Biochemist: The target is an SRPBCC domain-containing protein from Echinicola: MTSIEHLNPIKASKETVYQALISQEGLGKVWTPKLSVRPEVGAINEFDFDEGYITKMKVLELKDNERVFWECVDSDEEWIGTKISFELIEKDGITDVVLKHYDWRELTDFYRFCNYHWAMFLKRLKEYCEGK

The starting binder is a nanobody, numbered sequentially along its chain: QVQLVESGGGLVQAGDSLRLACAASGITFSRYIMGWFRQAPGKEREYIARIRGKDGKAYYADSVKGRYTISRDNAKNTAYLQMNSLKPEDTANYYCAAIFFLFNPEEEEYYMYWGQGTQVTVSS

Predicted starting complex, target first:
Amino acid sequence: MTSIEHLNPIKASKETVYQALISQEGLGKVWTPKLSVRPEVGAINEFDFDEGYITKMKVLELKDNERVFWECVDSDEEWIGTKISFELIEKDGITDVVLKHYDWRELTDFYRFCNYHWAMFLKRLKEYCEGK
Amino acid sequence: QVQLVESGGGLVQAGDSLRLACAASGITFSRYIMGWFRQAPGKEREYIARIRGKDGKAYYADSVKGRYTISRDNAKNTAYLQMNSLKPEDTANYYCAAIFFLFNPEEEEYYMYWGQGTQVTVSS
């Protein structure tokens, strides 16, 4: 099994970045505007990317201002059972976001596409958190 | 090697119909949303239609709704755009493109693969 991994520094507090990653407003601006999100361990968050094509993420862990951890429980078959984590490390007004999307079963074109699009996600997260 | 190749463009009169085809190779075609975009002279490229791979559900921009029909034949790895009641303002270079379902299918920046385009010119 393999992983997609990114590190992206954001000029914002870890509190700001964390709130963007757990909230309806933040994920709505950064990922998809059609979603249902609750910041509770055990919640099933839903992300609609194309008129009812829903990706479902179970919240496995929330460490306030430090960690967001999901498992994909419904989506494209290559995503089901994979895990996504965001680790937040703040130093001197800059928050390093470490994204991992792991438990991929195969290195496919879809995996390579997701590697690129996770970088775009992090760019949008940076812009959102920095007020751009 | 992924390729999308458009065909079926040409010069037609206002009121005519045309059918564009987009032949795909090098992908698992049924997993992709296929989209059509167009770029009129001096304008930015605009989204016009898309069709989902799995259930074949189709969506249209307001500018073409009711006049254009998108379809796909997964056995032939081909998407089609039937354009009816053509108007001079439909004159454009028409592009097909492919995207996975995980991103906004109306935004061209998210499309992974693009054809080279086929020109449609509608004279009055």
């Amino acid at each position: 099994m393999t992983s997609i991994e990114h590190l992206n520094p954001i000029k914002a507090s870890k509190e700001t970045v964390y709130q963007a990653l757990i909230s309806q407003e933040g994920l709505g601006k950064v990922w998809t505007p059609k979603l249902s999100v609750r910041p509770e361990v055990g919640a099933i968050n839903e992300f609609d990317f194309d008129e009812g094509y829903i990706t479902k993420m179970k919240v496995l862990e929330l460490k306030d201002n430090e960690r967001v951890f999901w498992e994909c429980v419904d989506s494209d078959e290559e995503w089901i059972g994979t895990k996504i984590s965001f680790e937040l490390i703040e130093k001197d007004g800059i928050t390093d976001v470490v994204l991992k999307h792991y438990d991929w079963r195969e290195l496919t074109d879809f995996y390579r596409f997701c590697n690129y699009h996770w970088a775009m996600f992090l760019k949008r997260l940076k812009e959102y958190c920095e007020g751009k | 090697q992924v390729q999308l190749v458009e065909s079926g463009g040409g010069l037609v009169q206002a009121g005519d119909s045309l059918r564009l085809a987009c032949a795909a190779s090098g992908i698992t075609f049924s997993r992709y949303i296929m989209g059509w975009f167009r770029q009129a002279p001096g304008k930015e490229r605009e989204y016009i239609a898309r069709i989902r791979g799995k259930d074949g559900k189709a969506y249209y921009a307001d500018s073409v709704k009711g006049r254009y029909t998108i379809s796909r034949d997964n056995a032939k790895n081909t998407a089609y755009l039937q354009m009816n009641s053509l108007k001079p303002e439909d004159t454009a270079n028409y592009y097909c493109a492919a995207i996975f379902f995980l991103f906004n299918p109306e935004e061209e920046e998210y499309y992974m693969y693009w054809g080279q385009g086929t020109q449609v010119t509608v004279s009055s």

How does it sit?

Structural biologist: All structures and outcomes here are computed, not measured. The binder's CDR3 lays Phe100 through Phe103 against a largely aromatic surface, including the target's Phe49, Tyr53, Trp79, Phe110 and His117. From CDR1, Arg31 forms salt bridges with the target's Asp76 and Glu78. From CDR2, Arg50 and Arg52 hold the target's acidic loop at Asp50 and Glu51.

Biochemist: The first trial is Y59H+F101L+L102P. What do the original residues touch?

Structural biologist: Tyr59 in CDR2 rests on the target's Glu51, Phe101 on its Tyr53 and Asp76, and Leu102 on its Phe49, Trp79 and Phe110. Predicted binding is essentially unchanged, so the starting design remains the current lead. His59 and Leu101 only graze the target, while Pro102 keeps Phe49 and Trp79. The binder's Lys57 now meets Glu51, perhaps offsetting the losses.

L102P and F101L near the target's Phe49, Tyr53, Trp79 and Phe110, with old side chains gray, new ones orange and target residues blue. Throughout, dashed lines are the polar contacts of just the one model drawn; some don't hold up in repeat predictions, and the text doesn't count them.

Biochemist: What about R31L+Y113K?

Task details
Set down, exactly and without anything extra, every line from the one that contains "Biochemist: The first" through the final line of the material.

Response to the exercise
Biochemist: The first trial is Y59H+F101L+L102P. What do the original residues touch?

Structural biologist: Tyr59 in CDR2 rests on the target's Glu51, Phe101 on its Tyr53 and Asp76, and Leu102 on its Phe49, Trp79 and Phe110. Predicted binding is essentially unchanged, so the starting design remains the current lead. His59 and Leu101 only graze the target, while Pro102 keeps Phe49 and Trp79. The binder's Lys57 now meets Glu51, perhaps offsetting the losses.

L102P and F101L near the target's Phe49, Tyr53, Trp79 and Phe110, with old side chains gray, new ones orange and target residues blue. Throughout, dashed lines are the polar contacts of just the one model drawn; some don't hold up in repeat predictions, and the text doesn't count them.

Biochemist: What about R31L+Y113K?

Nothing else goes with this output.